Testing operands 1.100000000000000088817841970012523233890533447265625, 2
2f0a689f1b94a78f11d31b7ab806d40b1014d3f6d59 xor 558749db77f70029c77506823d22bd0000000000000 = 7a8d21446c63a7a6d6a61df88524690b1014d3f6d59
1.1 xor 2.0 = 2.8657425494106605
Testing operands 100, 200.0004999999999881765688769519329071044921875
2cd76fe086b93ce2f768a00b22a00000000000 xor 59aeee72a26b59f6380fcf078b92c4478e8a13 = 7579819224d26514cf676f0ca932c4478e8a13
100.0 xor 200.0005 = 261.9771865509636
Testing operands 120.3250000000000028421709430404007434844970703125, 120.75
d2c39898113a28d484dd867220659fbb45005915 xor d3822c338b76bab08df9fee485d1b00000000000 = 141b4ab9a4c926409247896a5b42fbb45005915
120.325 xor 120.75 = 0.7174277813579485
Testing operands 120.2300000000000039790393202565610408782958984375, 120.0000830000000036079654819332063198089599609375
d298ff20fbed5fd091d87e56002df79fc7007cb7 xor d231e5f39e1db18654cb8c43d579692616a16a1f = a91ad365f0ee56c513f215d5549eb9d1a116a8
120.23 xor 120.000083 = 0.37711627930683345
Here is the Java program:
import java.math.BigDecimal;
import java.math.BigInteger;
public class Test {
public static double xor(double a, double b) {
BigDecimal ad = new BigDecimal(a);
BigDecimal bd = new BigDecimal(b);
/*
* Shifting the decimal point right by scale will make both operands
* integers.
*/
int scale = Math.max(ad.scale(), bd.scale());
/*
* Scale both operands by, in effect, multiplying by the same power of 10.
*/
BigDecimal aScaled = ad.movePointRight(scale);
BigDecimal bScaled = bd.movePointRight(scale);
/*
* Convert the operands to integers, treating any rounding as an error.
*/
BigInteger aInt = aScaled.toBigIntegerExact();
BigInteger bInt = bScaled.toBigIntegerExact();
BigInteger resultInt = aInt.xor(bInt);
System.out.println(aInt.toString(16) + " xor " + bInt.toString(16) + " = "
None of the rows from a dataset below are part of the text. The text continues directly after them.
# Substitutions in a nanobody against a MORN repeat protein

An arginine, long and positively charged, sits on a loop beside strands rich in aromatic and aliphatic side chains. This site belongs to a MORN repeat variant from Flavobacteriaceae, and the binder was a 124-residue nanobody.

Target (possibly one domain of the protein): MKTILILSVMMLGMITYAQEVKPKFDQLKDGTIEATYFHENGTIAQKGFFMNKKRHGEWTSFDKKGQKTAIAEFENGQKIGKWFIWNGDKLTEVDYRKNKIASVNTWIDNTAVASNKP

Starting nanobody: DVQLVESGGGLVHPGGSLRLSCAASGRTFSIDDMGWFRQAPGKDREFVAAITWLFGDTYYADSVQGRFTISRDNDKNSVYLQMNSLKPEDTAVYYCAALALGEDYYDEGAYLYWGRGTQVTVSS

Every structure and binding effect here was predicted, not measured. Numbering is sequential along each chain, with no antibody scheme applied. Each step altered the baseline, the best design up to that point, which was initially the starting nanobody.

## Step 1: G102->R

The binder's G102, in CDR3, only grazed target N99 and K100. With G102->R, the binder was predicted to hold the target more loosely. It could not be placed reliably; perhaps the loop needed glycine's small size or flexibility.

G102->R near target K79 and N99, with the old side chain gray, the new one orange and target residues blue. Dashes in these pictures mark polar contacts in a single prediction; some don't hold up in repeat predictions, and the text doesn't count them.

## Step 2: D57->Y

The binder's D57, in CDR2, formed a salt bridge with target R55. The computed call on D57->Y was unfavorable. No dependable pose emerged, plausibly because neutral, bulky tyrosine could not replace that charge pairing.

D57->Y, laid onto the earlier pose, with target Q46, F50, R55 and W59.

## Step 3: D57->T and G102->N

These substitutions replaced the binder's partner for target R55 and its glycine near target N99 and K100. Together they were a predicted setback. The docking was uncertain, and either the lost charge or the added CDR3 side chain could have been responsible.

+ resultInt.toString(16));
/*
* Undo the decimal point shift, in effect dividing by the same power of 10
* as was used to scale to integers.
*/
BigDecimal result = new BigDecimal(resultInt, scale);
return result.doubleValue();
}
public static void test(double a, double b) {
System.out.println("Testing operands " + new BigDecimal(a) + ", " + new BigDecimal(b));
double result = xor(a, b);
System.out.println(a + " xor " + b + " = " + result);
System.out.println();
}
public static void main(String arg[])
{
test(1.1, 2.0);
test(100, 200.0005);
test(120.325, 120.75);
test(120.23, 120.000083);
}
}
"But I do not know the max length of number after point ..."
In double precision floating-point you have 15–17 significant decimal digits. If you give bitxor double inputs these must be less than intmax('uint64'): 1.844674407370955e+19. The largest double, realmax (= 1.797693134862316e+308), is much bigger than this, so you can't represent everything in the the way you're using. For example, this means that your value of 800.0101010*10^17 won't work.
If your range is [0, 999], one option is to solve for the largest fractional exponent k and use that: log(double(intmax('uint64'))/999)/log(10) (= 16.266354234268810).